Source material START

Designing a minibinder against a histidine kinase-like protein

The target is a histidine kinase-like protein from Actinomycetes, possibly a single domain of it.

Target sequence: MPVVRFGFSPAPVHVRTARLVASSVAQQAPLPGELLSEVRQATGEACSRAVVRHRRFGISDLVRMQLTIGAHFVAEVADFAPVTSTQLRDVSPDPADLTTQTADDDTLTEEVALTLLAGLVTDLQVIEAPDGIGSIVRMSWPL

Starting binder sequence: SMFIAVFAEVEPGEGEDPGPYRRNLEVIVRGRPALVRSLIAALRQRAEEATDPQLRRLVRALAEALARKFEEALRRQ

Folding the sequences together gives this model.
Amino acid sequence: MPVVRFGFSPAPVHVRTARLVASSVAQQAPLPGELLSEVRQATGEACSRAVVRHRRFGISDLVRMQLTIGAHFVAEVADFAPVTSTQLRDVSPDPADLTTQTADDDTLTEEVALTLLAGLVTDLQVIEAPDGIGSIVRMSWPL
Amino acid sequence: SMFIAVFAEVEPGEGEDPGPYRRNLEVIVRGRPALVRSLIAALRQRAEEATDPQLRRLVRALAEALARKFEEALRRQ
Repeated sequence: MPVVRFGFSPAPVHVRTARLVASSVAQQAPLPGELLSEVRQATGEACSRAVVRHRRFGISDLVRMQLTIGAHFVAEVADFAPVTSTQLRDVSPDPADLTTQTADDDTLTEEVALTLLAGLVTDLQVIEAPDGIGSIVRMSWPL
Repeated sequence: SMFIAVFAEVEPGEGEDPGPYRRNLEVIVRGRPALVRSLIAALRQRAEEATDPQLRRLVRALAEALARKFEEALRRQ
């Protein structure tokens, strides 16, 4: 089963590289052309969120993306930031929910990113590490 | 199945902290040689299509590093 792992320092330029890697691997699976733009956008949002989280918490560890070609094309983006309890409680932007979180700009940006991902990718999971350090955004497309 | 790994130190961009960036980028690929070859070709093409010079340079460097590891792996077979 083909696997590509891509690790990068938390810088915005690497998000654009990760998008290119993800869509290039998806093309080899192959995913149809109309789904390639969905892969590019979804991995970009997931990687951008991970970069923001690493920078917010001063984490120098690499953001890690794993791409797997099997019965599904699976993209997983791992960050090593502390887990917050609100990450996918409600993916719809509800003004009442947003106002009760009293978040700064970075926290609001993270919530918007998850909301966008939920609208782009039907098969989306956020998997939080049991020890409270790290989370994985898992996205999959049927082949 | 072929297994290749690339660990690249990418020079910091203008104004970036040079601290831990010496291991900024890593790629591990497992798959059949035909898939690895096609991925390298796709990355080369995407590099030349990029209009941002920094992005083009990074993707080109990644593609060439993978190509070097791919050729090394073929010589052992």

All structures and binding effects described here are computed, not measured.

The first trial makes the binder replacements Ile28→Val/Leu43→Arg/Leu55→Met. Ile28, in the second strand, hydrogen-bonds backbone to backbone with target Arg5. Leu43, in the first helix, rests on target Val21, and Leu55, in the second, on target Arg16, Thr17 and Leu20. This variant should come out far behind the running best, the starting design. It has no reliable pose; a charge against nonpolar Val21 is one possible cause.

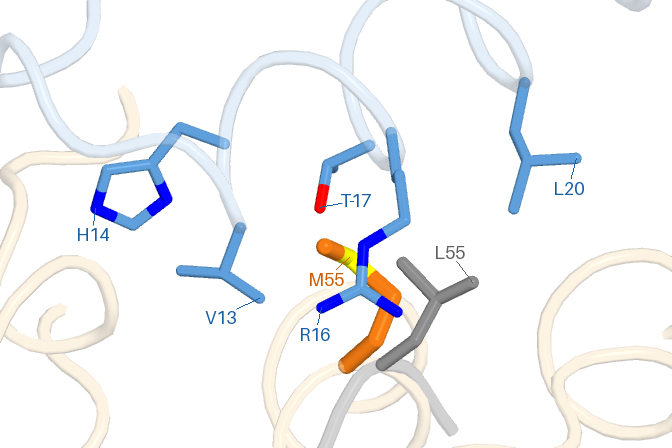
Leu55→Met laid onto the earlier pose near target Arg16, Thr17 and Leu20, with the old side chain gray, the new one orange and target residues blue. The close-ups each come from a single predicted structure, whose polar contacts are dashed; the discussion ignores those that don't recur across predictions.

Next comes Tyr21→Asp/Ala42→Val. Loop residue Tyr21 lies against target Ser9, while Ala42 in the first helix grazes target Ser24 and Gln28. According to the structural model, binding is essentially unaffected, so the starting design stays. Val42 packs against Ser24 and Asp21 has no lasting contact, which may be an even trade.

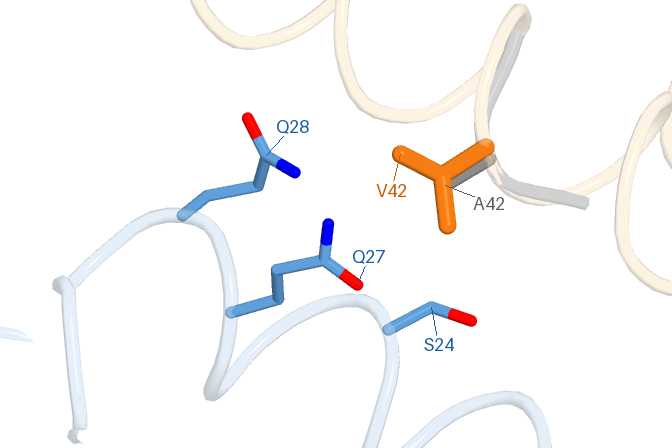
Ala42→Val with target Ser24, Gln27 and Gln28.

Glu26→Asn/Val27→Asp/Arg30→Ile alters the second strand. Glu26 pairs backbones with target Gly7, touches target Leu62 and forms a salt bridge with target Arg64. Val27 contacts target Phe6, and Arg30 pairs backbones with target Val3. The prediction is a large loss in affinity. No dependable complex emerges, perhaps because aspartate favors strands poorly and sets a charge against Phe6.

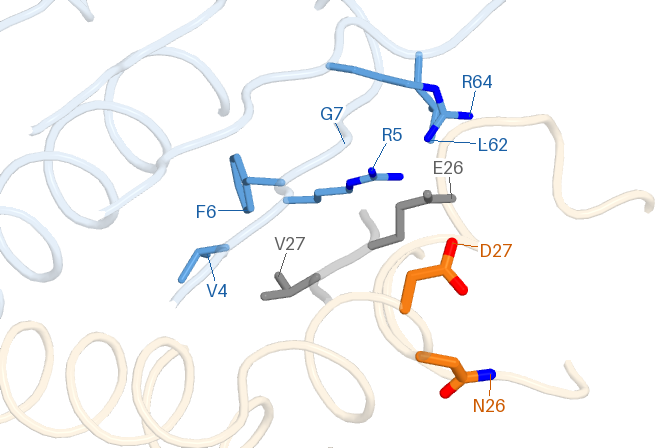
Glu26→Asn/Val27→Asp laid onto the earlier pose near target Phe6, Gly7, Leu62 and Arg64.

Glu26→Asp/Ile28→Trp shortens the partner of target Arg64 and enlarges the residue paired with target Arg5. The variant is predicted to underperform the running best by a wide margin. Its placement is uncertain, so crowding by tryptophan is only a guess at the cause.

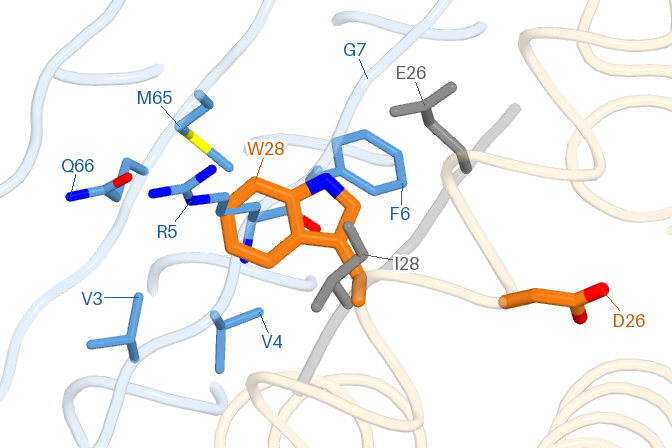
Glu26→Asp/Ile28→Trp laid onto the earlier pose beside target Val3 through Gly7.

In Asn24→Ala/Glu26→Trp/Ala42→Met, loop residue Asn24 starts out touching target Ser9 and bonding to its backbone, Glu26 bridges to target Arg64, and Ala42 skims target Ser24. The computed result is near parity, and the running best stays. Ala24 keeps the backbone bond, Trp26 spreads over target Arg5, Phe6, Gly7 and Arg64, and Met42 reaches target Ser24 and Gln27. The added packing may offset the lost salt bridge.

Source material END

**What you need to do**
Return the listing above in full and exactly, omitting all pictures.

**Exercise result**
Designing a minibinder against a histidine kinase-like protein

The target is a histidine kinase-like protein from Actinomycetes, possibly a single domain of it.

Target sequence: MPVVRFGFSPAPVHVRTARLVASSVAQQAPLPGELLSEVRQATGEACSRAVVRHRRFGISDLVRMQLTIGAHFVAEVADFAPVTSTQLRDVSPDPADLTTQTADDDTLTEEVALTLLAGLVTDLQVIEAPDGIGSIVRMSWPL

Starting binder sequence: SMFIAVFAEVEPGEGEDPGPYRRNLEVIVRGRPALVRSLIAALRQRAEEATDPQLRRLVRALAEALARKFEEALRRQ

Folding the sequences together gives this model.
Amino acid sequence: MPVVRFGFSPAPVHVRTARLVASSVAQQAPLPGELLSEVRQATGEACSRAVVRHRRFGISDLVRMQLTIGAHFVAEVADFAPVTSTQLRDVSPDPADLTTQTADDDTLTEEVALTLLAGLVTDLQVIEAPDGIGSIVRMSWPL
Amino acid sequence: SMFIAVFAEVEPGEGEDPGPYRRNLEVIVRGRPALVRSLIAALRQRAEEATDPQLRRLVRALAEALARKFEEALRRQ
Repeated sequence: MPVVRFGFSPAPVHVRTARLVASSVAQQAPLPGELLSEVRQATGEACSRAVVRHRRFGISDLVRMQLTIGAHFVAEVADFAPVTSTQLRDVSPDPADLTTQTADDDTLTEEVALTLLAGLVTDLQVIEAPDGIGSIVRMSWPL
Repeated sequence: SMFIAVFAEVEPGEGEDPGPYRRNLEVIVRGRPALVRSLIAALRQRAEEATDPQLRRLVRALAEALARKFEEALRRQ
């Protein structure tokens, strides 16, 4: 089963590289052309969120993306930031929910990113590490 | 199945902290040689299509590093 792992320092330029890697691997699976733009956008949002989280918490560890070609094309983006309890409680932007979180700009940006991902990718999971350090955004497309 | 790994130190961009960036980028690929070859070709093409010079340079460097590891792996077979 083909696997590509891509690790990068938390810088915005690497998000654009990760998008290119993800869509290039998806093309080899192959995913149809109309789904390639969905892969590019979804991995970009997931990687951008991970970069923001690493920078917010001063984490120098690499953001890690794993791409797997099997019965599904699976993209997983791992960050090593502390887990917050609100990450996918409600993916719809509800003004009442947003106002009760009293978040700064970075926290609001993270919530918007998850909301966008939920609208782009039907098969989306956020998997939080049991020890409270790290989370994985898992996205999959049927082949 | 072929297994290749690339660990690249990418020079910091203008104004970036040079601290831990010496291991900024890593790629591990497992798959059949035909898939690895096609991925390298796709990355080369995407590099030349990029209009941002920094992005083009990074993707080109990644593609060439993978190509070097791919050729090394073929010589052992």

All structures and binding effects described here are computed, not measured.

The first trial makes the binder replacements Ile28→Val/Leu43→Arg/Leu55→Met. Ile28, in the second strand, hydrogen-bonds backbone to backbone with target Arg5. Leu43, in the first helix, rests on target Val21, and Leu55, in the second, on target Arg16, Thr17 and Leu20. This variant should come out far behind the running best, the starting design. It has no reliable pose; a charge against nonpolar Val21 is one possible cause.

Leu55→Met laid onto the earlier pose near target Arg16, Thr17 and Leu20, with the old side chain gray, the new one orange and target residues blue. The close-ups each come from a single predicted structure, whose polar contacts are dashed; the discussion ignores those that don't recur across predictions.

Next comes Tyr21→Asp/Ala42→Val. Loop residue Tyr21 lies against target Ser9, while Ala42 in the first helix grazes target Ser24 and Gln28. According to the structural model, binding is essentially unaffected, so the starting design stays. Val42 packs against Ser24 and Asp21 has no lasting contact, which may be an even trade.

Ala42→Val with target Ser24, Gln27 and Gln28.

Glu26→Asn/Val27→Asp/Arg30→Ile alters the second strand. Glu26 pairs backbones with target Gly7, touches target Leu62 and forms a salt bridge with target Arg64. Val27 contacts target Phe6, and Arg30 pairs backbones with target Val3. The prediction is a large loss in affinity. No dependable complex emerges, perhaps because aspartate favors strands poorly and sets a charge against Phe6.

Glu26→Asn/Val27→Asp laid onto the earlier pose near target Phe6, Gly7, Leu62 and Arg64.

Glu26→Asp/Ile28→Trp shortens the partner of target Arg64 and enlarges the residue paired with target Arg5. The variant is predicted to underperform the running best by a wide margin. Its placement is uncertain, so crowding by tryptophan is only a guess at the cause.

Glu26→Asp/Ile28→Trp laid onto the earlier pose beside target Val3 through Gly7.

In Asn24→Ala/Glu26→Trp/Ala42→Met, loop residue Asn24 starts out touching target Ser9 and bonding to its backbone, Glu26 bridges to target Arg64, and Ala42 skims target Ser24. The computed result is near parity, and the running best stays. Ala24 keeps the backbone bond, Trp26 spreads over target Arg5, Phe6, Gly7 and Arg64, and Met42 reaches target Ser24 and Gln27. The added packing may offset the lost salt bridge.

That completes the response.